- What this task involves:
Quote exactly the lines spanning from the top of the data below to the line that contains "The target is a ribonuclease", including both.

- Extracted entries:
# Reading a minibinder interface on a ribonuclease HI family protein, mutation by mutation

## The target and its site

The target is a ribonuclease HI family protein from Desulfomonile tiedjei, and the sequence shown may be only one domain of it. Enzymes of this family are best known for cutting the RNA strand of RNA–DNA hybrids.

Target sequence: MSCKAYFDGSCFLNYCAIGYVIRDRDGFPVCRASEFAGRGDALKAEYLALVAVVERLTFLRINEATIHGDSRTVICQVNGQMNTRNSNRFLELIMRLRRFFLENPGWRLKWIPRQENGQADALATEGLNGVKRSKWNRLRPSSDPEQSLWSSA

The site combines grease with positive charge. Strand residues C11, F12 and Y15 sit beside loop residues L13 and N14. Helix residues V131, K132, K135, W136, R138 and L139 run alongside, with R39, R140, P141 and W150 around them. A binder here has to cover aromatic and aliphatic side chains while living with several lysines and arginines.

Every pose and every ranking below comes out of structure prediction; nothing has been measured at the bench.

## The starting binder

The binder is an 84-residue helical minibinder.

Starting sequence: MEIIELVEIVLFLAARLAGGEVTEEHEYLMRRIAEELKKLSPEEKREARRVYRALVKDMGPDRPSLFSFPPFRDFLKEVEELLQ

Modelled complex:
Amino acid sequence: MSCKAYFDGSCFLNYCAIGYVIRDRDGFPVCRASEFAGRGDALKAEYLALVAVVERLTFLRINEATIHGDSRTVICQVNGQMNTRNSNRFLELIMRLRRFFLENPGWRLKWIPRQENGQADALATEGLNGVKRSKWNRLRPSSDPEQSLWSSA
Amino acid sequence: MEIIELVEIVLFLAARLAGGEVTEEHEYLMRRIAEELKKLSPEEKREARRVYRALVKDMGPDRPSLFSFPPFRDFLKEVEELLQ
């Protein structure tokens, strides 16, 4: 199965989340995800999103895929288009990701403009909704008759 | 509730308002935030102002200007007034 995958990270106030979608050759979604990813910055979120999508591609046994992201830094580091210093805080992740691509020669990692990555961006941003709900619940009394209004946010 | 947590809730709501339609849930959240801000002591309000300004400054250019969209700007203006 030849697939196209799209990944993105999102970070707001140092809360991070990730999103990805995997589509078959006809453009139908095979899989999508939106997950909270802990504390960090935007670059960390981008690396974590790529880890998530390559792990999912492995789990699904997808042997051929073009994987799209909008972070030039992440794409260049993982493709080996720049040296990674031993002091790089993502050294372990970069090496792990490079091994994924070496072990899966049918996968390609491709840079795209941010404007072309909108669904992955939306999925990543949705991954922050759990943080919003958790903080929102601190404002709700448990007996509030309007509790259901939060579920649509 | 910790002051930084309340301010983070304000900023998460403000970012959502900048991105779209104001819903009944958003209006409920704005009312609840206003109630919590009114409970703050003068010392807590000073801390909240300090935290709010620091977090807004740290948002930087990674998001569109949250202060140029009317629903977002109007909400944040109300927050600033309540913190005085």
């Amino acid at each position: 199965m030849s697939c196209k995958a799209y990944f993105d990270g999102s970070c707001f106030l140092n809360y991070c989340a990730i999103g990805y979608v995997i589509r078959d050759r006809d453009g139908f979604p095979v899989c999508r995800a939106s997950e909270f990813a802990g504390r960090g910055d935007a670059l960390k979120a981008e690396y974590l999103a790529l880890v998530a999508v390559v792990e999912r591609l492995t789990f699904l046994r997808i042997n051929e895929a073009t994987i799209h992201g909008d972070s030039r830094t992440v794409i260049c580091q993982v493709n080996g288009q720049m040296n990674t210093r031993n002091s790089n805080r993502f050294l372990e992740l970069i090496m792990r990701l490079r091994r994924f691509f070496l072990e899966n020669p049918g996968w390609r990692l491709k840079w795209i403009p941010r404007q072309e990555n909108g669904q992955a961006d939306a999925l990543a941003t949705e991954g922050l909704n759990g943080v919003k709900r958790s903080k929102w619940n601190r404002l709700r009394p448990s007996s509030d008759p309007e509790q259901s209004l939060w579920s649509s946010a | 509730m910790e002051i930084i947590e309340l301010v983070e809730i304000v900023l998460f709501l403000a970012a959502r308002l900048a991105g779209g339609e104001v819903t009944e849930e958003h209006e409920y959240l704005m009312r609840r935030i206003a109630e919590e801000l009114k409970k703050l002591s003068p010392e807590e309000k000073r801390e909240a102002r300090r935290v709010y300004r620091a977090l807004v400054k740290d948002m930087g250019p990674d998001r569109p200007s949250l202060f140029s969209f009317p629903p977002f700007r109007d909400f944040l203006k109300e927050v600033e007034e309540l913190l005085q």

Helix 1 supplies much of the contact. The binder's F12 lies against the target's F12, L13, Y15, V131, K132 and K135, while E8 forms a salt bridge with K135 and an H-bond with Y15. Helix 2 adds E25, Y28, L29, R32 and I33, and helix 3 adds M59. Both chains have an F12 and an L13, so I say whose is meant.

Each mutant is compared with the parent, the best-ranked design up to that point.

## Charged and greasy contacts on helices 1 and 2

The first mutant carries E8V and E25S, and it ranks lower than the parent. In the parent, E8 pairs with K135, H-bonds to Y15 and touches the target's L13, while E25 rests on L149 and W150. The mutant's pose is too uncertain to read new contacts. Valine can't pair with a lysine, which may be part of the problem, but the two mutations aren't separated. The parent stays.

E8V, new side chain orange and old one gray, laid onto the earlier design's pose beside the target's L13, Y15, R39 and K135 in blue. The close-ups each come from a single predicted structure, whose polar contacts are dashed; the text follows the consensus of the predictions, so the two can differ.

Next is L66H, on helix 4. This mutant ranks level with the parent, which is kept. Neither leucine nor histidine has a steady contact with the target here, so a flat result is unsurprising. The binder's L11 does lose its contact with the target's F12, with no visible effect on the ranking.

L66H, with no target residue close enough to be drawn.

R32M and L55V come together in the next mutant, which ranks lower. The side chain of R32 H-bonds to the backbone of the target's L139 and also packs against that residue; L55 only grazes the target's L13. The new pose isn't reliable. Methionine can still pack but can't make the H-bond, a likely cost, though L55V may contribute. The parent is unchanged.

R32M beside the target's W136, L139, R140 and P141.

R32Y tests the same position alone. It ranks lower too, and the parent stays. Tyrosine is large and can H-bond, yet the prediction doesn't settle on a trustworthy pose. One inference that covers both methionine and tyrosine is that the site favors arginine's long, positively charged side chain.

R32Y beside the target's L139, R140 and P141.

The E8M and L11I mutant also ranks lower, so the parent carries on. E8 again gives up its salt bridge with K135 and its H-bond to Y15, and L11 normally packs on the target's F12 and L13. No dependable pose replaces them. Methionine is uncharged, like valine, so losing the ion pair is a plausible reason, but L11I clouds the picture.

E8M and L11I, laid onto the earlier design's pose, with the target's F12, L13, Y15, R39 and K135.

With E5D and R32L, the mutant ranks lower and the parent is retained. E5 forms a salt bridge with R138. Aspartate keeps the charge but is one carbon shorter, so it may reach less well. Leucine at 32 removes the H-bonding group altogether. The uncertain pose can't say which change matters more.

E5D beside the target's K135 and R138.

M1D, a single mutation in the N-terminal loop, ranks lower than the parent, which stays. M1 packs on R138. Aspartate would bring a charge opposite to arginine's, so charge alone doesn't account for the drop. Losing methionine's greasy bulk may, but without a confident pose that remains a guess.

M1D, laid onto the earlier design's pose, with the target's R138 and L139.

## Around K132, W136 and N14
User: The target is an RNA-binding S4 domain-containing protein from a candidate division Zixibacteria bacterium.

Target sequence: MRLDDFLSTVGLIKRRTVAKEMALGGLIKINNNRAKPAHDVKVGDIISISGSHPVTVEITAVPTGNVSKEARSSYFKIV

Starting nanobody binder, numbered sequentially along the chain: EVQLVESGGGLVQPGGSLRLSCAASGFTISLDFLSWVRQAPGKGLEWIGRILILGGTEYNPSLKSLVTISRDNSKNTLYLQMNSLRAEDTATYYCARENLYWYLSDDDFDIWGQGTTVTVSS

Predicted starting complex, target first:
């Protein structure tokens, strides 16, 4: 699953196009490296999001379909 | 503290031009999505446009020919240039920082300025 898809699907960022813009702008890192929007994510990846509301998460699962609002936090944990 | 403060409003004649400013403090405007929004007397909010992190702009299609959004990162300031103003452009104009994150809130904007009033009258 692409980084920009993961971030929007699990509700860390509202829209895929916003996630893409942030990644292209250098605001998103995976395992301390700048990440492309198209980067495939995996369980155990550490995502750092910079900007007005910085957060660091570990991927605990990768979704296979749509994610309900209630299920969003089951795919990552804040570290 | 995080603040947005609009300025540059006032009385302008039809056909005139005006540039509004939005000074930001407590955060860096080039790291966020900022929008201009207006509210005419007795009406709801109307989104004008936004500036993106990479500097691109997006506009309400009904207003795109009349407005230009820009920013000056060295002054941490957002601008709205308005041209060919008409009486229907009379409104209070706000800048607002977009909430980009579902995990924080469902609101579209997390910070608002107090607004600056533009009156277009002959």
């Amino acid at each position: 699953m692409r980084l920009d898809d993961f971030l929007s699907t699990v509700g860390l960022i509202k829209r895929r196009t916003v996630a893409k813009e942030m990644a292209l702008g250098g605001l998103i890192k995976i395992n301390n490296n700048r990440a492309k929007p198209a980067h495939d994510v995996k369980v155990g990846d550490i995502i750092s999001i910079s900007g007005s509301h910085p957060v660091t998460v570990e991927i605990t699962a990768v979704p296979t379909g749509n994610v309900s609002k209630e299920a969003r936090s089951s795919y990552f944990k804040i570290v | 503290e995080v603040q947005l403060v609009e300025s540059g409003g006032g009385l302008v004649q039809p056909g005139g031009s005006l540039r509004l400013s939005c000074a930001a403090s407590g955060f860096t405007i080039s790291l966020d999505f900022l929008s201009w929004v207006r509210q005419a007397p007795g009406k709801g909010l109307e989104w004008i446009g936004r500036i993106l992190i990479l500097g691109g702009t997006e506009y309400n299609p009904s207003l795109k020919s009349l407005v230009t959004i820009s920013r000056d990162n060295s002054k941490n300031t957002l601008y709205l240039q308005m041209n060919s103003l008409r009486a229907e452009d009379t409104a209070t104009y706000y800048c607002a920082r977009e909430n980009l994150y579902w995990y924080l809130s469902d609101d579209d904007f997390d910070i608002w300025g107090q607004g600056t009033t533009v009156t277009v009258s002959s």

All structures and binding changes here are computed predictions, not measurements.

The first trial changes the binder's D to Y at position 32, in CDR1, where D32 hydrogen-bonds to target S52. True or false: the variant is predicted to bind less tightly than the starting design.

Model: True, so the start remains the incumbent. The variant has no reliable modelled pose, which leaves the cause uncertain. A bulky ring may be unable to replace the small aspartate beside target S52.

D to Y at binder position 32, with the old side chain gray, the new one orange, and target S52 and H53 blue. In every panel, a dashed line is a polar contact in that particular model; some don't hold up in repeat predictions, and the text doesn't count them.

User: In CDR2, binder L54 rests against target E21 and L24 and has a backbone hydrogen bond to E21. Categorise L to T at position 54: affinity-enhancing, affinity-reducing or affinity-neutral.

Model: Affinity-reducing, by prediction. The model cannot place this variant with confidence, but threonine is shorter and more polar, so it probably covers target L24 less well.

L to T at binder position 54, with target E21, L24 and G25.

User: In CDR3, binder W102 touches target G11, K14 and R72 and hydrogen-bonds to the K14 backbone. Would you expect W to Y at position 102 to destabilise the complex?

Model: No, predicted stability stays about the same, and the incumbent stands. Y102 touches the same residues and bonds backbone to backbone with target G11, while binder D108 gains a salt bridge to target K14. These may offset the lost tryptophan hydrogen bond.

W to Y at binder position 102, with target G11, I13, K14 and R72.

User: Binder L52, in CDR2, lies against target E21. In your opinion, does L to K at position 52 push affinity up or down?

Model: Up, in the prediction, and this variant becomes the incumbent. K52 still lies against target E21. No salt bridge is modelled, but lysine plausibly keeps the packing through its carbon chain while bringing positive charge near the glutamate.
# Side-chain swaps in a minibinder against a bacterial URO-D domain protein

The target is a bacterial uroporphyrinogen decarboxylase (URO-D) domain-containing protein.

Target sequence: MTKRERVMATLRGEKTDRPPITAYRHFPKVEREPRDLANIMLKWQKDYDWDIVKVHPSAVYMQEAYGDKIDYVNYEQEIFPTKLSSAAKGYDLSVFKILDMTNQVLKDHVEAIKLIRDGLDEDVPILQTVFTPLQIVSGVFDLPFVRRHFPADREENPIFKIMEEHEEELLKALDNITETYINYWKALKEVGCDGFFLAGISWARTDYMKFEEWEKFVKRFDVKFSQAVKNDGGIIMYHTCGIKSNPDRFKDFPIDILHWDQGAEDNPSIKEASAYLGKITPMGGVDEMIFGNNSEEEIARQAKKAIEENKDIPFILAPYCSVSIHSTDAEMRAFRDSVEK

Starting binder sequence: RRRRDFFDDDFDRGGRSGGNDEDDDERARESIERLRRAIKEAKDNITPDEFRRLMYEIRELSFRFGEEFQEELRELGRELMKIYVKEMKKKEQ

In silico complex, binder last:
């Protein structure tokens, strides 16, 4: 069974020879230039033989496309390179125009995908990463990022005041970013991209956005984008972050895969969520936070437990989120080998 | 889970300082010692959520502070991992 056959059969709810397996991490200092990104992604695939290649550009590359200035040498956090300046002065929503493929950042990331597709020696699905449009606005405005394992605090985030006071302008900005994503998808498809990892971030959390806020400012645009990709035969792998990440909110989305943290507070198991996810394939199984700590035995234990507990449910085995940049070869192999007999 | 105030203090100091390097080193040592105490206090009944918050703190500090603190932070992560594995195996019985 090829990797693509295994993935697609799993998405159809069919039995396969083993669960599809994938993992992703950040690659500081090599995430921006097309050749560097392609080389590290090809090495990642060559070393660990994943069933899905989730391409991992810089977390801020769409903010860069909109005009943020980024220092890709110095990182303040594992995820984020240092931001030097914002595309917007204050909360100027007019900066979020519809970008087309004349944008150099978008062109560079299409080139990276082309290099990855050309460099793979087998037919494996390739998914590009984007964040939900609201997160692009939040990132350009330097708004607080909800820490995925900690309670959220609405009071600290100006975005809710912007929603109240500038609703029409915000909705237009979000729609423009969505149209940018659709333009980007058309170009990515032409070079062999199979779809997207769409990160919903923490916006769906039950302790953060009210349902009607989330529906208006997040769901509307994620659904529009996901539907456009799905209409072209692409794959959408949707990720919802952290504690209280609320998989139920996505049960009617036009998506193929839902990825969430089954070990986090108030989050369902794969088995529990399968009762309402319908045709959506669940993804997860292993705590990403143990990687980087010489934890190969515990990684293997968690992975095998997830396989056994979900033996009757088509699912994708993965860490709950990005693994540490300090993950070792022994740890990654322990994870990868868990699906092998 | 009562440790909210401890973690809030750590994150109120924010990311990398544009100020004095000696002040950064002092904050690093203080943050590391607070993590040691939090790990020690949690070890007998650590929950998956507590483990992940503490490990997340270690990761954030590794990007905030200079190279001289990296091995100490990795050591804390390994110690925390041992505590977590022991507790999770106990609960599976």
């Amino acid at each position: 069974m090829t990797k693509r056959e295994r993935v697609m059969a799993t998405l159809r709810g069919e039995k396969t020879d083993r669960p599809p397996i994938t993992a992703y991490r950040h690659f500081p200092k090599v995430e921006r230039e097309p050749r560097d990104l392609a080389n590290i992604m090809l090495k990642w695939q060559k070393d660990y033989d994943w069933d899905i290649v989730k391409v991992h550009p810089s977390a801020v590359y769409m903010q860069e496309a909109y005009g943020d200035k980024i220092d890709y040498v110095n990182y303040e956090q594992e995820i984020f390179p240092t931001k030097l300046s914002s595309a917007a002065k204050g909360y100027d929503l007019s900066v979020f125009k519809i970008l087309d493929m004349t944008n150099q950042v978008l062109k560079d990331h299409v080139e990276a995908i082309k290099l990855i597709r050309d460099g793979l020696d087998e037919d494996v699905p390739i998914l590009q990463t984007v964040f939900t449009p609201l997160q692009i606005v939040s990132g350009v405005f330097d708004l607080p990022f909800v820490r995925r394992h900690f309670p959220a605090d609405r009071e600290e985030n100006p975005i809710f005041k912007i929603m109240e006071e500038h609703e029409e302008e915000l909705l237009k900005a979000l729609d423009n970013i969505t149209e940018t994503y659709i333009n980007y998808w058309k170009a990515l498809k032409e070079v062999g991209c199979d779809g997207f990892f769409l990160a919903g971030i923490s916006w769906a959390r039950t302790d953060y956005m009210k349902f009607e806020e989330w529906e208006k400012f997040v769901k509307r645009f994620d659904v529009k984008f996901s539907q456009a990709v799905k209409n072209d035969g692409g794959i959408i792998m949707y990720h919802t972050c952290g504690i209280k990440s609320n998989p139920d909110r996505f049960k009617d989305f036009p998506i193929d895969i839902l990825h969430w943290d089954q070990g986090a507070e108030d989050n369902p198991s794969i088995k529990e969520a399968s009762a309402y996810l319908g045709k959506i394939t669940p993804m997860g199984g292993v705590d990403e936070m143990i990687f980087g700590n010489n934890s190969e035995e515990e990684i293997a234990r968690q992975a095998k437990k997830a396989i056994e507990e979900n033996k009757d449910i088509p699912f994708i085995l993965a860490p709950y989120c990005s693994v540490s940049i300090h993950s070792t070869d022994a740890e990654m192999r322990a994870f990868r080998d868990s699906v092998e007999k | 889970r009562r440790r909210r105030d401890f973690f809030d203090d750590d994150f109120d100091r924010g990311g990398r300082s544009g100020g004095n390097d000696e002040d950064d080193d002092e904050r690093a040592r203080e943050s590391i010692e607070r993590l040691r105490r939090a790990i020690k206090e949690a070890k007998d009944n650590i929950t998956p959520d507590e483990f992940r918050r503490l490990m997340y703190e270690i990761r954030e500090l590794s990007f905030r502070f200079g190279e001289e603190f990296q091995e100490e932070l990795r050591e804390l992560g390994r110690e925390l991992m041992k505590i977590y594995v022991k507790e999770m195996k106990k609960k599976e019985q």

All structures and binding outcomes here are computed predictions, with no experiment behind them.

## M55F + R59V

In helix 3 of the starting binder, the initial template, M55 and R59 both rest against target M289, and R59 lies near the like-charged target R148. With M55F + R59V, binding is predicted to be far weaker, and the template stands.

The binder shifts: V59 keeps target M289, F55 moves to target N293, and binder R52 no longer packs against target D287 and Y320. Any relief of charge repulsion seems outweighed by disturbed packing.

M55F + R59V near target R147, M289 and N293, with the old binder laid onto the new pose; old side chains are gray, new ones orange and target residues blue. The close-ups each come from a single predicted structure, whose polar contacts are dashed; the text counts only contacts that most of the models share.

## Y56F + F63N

- Response to the task:
# Reading a minibinder interface on a ribonuclease HI family protein, mutation by mutation

## The target and its site

The target is a ribonuclease HI family protein from Desulfomonile tiedjei, and the sequence shown may be only one domain of it. Enzymes of this family are best known for cutting the RNA strand of RNA–DNA hybrids.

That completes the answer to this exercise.